My inevitable goal is to try and distinguish "global variables" per cell. Therefore, every time when someone edits the cell, the "global variables" stored in that cell will be maintained. When someone inputs the same code in another cell, this will create a new set of "global variables" in that cell different than the ones previously defined. Thank you and sorry for the confusion!

Answer 1

I'm having a hard time understanding what you are looking for. Your example code demonstrates the problem with giving the option LocalizeVariables -> False to Manipulate, but doesn't really tell me what would you would accept as a replacement.
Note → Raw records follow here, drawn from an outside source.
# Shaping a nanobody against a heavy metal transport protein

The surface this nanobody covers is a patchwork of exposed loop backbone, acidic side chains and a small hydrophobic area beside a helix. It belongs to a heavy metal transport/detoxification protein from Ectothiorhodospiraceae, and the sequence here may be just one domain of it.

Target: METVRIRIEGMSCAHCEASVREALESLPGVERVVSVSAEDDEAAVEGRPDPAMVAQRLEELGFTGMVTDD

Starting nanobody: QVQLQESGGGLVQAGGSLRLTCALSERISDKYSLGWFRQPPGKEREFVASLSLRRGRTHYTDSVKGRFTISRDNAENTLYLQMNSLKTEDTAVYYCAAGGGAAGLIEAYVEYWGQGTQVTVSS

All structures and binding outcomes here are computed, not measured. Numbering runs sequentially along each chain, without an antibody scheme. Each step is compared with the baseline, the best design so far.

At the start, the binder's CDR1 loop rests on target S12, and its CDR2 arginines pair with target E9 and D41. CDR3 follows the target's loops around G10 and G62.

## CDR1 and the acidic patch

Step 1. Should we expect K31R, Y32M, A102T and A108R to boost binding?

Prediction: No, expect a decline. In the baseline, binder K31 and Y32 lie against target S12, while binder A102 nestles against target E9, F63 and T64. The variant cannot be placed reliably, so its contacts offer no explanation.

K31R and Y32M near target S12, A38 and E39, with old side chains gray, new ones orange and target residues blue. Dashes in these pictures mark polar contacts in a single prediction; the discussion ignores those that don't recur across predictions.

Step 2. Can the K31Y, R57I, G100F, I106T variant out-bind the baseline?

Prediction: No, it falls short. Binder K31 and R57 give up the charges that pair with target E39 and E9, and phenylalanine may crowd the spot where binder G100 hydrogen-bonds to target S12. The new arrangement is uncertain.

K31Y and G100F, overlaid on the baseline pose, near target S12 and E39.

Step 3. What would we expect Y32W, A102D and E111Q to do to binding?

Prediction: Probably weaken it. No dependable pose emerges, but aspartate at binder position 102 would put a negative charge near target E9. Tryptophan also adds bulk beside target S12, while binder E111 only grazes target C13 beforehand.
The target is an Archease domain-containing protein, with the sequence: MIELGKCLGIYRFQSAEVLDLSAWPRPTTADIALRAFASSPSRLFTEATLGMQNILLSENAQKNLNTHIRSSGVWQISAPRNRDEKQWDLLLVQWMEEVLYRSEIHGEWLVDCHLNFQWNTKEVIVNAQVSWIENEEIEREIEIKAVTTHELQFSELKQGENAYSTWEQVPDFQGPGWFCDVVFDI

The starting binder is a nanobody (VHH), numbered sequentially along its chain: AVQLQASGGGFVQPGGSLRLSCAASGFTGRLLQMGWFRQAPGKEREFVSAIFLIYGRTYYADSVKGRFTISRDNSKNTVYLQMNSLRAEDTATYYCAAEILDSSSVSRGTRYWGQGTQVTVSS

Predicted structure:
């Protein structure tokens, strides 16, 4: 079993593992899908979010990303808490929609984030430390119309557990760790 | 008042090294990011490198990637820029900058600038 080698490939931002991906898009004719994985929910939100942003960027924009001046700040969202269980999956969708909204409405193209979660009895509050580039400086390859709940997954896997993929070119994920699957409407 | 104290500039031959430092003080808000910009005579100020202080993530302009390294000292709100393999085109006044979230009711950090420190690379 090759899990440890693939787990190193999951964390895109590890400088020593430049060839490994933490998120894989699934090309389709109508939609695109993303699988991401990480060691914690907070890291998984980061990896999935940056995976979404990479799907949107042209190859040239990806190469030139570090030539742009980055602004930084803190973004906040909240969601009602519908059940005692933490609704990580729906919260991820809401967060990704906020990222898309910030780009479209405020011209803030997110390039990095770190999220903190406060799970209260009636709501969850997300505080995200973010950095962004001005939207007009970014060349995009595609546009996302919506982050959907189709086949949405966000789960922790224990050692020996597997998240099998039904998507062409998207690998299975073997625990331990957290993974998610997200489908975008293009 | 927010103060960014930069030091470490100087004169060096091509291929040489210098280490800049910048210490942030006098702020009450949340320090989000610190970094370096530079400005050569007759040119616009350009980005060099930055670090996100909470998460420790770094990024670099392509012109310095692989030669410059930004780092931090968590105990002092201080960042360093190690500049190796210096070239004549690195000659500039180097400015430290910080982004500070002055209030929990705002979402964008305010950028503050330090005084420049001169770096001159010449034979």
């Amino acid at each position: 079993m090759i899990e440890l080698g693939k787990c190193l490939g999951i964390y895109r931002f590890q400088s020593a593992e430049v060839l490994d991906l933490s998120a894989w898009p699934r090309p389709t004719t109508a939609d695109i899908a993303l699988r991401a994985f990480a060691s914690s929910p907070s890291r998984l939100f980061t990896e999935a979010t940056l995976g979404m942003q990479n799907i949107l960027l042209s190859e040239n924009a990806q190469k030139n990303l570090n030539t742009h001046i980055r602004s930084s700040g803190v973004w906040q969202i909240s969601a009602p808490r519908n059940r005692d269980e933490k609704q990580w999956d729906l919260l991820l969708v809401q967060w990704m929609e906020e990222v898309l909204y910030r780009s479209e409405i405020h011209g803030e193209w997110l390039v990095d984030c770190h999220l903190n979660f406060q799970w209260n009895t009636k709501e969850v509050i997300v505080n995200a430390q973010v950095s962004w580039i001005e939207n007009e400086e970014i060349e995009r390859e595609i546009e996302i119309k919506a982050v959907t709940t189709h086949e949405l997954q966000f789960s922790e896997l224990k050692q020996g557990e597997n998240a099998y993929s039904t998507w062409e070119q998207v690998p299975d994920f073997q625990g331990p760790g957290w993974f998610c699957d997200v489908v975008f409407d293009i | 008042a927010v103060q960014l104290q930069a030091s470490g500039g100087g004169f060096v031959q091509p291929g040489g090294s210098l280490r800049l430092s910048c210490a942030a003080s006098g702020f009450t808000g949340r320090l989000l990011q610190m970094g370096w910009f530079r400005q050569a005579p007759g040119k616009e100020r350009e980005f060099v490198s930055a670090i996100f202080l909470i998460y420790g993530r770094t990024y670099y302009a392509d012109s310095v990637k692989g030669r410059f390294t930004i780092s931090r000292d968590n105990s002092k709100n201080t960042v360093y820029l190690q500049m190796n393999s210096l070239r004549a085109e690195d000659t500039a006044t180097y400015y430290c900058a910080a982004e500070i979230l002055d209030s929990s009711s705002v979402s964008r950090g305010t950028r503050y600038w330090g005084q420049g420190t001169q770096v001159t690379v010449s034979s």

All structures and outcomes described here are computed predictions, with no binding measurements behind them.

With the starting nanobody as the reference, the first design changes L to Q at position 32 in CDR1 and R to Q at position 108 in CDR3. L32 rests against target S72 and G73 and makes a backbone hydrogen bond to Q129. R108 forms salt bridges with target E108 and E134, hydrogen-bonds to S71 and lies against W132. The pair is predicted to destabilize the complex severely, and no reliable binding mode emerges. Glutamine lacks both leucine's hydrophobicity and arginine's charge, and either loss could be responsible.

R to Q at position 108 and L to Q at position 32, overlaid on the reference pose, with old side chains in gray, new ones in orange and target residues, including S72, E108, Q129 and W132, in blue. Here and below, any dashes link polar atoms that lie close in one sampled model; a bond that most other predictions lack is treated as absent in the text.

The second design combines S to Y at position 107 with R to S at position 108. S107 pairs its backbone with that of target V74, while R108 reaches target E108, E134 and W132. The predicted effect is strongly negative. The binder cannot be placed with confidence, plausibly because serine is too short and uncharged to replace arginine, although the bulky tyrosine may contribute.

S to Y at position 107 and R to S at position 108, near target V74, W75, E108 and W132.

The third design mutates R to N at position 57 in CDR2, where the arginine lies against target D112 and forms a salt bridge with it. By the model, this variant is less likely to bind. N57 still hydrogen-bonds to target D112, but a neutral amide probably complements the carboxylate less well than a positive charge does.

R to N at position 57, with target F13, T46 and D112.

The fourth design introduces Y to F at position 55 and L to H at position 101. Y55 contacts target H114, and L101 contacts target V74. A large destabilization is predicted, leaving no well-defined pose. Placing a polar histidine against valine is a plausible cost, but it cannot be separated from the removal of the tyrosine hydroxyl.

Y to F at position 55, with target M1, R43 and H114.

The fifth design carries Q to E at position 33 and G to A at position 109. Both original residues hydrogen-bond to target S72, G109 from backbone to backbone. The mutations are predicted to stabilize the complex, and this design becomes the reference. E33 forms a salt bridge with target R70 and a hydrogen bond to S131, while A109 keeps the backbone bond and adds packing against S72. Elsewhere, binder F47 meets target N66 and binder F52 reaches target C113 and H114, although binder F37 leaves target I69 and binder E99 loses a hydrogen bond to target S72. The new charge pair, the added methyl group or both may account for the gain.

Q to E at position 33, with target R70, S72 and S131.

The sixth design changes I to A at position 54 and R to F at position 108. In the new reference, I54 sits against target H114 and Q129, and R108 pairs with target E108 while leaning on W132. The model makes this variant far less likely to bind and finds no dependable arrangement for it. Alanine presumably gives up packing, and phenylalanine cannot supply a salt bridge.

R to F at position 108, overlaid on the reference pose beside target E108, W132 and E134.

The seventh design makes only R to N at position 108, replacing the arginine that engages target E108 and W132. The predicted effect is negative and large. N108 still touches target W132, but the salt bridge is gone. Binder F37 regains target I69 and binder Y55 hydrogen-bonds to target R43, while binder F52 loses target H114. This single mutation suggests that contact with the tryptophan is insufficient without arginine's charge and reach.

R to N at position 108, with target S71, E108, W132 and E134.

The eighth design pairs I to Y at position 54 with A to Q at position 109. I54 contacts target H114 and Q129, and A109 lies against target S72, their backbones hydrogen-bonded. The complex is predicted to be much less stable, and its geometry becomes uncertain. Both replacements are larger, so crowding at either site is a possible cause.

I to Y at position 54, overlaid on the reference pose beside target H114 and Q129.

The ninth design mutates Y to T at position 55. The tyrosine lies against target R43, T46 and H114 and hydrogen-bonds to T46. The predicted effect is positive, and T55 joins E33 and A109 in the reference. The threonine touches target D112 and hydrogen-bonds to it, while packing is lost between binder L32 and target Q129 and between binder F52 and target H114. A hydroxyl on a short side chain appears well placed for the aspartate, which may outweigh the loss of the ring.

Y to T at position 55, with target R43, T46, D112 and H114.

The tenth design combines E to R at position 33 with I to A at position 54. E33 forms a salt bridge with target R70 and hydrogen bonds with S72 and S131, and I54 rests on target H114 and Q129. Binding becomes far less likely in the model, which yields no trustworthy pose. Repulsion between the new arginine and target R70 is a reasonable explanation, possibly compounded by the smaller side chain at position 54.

The best idea I can come up with is to memo-ize the current value of {{xmin, xmax} in a Notebook level tagging rule.

Start by initializing the tag.

CurrentValue[EvaluationNotebook[], {TaggingRules, "testplot-x-span"}] = None;

To reestablish this initial value you will need to delete any running example of Testplot and re-evaluate the above code.

Now define the interactive tool.

Clear[Testplot]

Testplot[
    signals_: {__},
    {xmin_, xmax_, step_, {xname_String, xunit_String}}] :=
  DynamicModule[{initSpan},
    Manipulate[
      CurrentValue[EvaluationNotebook[], {TaggingRules, "testplot-x-span"}] = xSpan;
      ListLinePlot[signals,
        AxesLabel -> {xunit, None},
        DataRange -> {xmin, xmax},
        PlotRange -> {xSpan, All}],
        {{xSpan, initSpan, xname}, xmin, xmax, step,
          ControlType -> IntervalSlider,
          Appearance -> "Labeled",
          Method -> "Stop",
          MinIntervalSize -> step,
          ImageSize -> {300, 25}},
           ControlPlacement -> Bottom],
    Initialization :> (
      initSpan =
        CurrentValue[EvaluationNotebook[], {TaggingRules, "testplot-x-span"}];
       If[initSpan === None, initSpan = {xmin, xmax}])]

With this definition xmin and xmax will be remembered even over re-evaluation of calls to Testplot and even re-evaluations of Testplot that don't change the memoization part of the code.

Now call Testplot with data to see how it looks

signal1 = Table[t, {t, 0, 4, 0.1}];
signal2 = Table[t^(1/2), {t, 0, 4, 0.1}];
Testplot[{signal1, signal2}, {0, 4, 0.1, {"x-Axis", "seconds"}}]

Now reduce the domain span.

Now edit the control label (from "x-Axis" to "x-span") and re-evalute Testplot.

Testplot[{signal1, signal2}, {0, 4, 0.1, {"x-span", "seconds"}}]

The label to the left of the interval slider has changed, but the reduced domain is remembered.